From the records below, return every line containing the word "charge".

[[ EXTRACTED INFORMATION, beginning ]]

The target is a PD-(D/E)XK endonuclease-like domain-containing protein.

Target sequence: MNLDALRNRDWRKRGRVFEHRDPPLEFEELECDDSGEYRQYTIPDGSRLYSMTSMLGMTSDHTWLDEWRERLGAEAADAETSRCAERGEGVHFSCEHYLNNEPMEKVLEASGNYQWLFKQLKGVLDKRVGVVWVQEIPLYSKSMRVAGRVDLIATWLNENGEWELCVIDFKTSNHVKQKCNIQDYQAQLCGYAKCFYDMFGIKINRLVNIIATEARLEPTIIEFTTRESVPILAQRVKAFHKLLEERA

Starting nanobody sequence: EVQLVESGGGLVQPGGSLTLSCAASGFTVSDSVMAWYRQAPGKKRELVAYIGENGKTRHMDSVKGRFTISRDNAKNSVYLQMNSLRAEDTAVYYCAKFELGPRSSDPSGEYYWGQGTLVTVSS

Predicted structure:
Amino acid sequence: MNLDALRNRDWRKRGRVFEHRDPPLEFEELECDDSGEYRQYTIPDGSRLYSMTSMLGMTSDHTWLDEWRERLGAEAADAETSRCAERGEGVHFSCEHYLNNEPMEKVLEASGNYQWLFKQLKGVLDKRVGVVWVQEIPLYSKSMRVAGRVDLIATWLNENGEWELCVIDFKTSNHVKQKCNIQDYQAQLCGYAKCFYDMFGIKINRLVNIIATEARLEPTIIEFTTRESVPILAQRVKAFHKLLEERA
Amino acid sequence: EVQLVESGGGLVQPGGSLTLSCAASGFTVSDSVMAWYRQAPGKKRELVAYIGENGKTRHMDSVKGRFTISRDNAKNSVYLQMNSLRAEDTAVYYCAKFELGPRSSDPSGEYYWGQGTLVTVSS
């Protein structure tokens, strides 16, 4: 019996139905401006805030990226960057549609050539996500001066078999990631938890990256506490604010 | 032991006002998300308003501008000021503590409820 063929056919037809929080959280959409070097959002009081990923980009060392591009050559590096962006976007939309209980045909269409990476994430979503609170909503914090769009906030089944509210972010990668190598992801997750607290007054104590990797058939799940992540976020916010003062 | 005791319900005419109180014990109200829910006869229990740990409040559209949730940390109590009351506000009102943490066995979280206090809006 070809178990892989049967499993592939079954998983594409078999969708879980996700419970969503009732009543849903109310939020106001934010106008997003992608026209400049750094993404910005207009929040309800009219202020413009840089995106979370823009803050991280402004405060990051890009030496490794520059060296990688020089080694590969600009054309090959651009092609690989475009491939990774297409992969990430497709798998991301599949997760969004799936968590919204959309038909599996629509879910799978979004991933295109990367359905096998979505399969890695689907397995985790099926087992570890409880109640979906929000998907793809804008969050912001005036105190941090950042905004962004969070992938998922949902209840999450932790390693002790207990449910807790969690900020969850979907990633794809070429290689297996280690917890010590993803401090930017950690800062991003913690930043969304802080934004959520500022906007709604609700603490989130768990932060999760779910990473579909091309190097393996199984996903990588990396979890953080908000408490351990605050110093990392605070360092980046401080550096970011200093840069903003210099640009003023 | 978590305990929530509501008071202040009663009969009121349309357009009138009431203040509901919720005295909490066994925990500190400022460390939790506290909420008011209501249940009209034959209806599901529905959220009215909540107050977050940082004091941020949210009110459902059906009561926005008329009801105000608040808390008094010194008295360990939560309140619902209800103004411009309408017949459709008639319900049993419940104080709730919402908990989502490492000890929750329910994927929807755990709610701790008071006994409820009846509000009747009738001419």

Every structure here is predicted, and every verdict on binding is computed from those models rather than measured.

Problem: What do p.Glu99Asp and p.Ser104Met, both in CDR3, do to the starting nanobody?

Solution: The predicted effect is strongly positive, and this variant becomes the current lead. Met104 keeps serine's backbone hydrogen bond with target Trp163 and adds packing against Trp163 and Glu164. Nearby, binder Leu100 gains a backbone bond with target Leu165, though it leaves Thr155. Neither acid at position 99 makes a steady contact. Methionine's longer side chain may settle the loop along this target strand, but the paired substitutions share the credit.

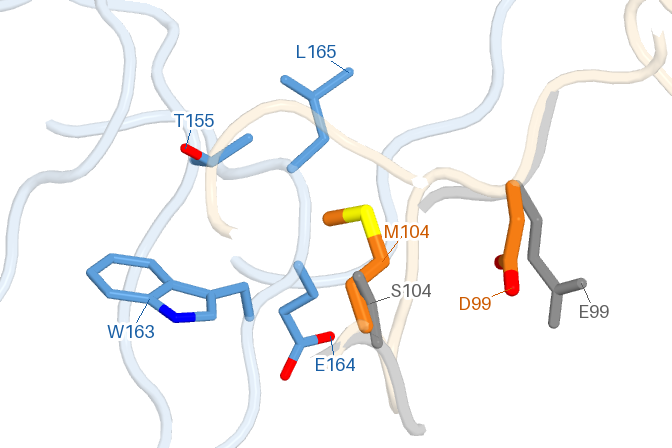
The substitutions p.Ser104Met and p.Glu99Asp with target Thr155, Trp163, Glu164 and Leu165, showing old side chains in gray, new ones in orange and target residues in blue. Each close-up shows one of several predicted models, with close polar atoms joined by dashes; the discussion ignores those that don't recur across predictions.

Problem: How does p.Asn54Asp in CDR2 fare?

[[ EXTRACTED INFORMATION, end ]]
[[ EXTRACTED INFORMATION, beginning ]]

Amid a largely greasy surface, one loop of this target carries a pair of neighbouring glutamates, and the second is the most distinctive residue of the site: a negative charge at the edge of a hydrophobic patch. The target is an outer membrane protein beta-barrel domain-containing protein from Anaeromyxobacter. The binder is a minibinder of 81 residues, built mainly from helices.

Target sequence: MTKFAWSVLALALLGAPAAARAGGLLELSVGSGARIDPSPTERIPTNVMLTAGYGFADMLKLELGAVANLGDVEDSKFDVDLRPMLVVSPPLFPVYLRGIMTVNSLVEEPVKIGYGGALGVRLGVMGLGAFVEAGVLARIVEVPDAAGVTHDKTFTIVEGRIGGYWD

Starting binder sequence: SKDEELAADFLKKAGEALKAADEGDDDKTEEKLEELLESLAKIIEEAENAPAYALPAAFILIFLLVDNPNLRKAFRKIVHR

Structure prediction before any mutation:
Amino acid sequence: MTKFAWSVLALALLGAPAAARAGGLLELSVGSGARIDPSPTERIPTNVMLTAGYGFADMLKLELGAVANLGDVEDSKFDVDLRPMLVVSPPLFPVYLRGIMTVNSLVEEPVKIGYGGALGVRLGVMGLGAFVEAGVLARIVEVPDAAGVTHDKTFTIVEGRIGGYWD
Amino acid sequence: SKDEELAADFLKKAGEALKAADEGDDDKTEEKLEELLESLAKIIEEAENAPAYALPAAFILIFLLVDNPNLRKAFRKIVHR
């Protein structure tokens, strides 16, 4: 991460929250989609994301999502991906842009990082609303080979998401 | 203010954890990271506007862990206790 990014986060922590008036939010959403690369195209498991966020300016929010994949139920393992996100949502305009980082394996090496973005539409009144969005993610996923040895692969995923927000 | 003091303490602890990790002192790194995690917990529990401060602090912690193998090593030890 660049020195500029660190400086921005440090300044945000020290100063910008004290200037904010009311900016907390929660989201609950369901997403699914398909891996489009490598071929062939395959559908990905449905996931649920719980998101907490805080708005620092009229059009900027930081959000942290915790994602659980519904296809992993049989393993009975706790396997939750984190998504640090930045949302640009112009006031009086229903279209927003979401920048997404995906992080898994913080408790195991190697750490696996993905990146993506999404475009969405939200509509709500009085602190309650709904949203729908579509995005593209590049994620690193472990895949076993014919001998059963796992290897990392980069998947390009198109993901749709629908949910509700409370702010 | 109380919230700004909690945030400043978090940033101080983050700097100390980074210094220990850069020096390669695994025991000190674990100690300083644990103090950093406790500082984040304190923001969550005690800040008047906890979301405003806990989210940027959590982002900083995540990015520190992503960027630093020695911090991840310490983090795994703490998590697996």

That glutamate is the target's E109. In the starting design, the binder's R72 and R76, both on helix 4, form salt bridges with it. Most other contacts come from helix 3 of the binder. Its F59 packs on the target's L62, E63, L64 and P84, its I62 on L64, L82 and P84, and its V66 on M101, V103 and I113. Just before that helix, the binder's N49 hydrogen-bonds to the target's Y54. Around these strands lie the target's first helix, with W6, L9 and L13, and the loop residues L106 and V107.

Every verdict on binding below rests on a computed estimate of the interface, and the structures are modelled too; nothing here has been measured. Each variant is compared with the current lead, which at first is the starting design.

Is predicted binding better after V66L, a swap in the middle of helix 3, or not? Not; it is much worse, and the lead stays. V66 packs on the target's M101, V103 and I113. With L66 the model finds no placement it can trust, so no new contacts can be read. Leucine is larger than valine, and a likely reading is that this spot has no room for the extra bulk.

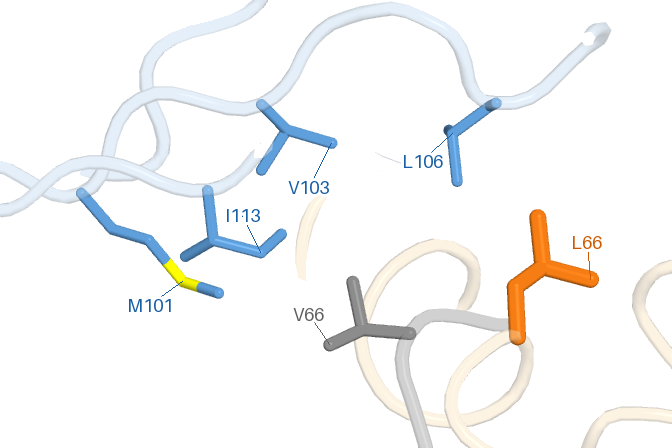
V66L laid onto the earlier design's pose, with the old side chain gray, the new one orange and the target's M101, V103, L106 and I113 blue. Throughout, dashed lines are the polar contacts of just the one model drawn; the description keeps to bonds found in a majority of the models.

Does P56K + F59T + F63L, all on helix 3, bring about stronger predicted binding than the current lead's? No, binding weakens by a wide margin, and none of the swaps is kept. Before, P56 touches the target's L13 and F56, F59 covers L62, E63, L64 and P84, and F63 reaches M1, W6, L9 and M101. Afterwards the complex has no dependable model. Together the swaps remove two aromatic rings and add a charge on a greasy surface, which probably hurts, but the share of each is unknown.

[[ EXTRACTED INFORMATION, end ]]

COMPLETED TASK →
Amid a largely greasy surface, one loop of this target carries a pair of neighbouring glutamates, and the second is the most distinctive residue of the site: a negative charge at the edge of a hydrophobic patch. The target is an outer membrane protein beta-barrel domain-containing protein from Anaeromyxobacter. The binder is a minibinder of 81 residues, built mainly from helices.
Does P56K + F59T + F63L, all on helix 3, bring about stronger predicted binding than the current lead's? No, binding weakens by a wide margin, and none of the swaps is kept. Before, P56 touches the target's L13 and F56, F59 covers L62, E63, L64 and P84, and F63 reaches M1, W6, L9 and M101. Afterwards the complex has no dependable model. Together the swaps remove two aromatic rings and add a charge on a greasy surface, which probably hurts, but the share of each is unknown.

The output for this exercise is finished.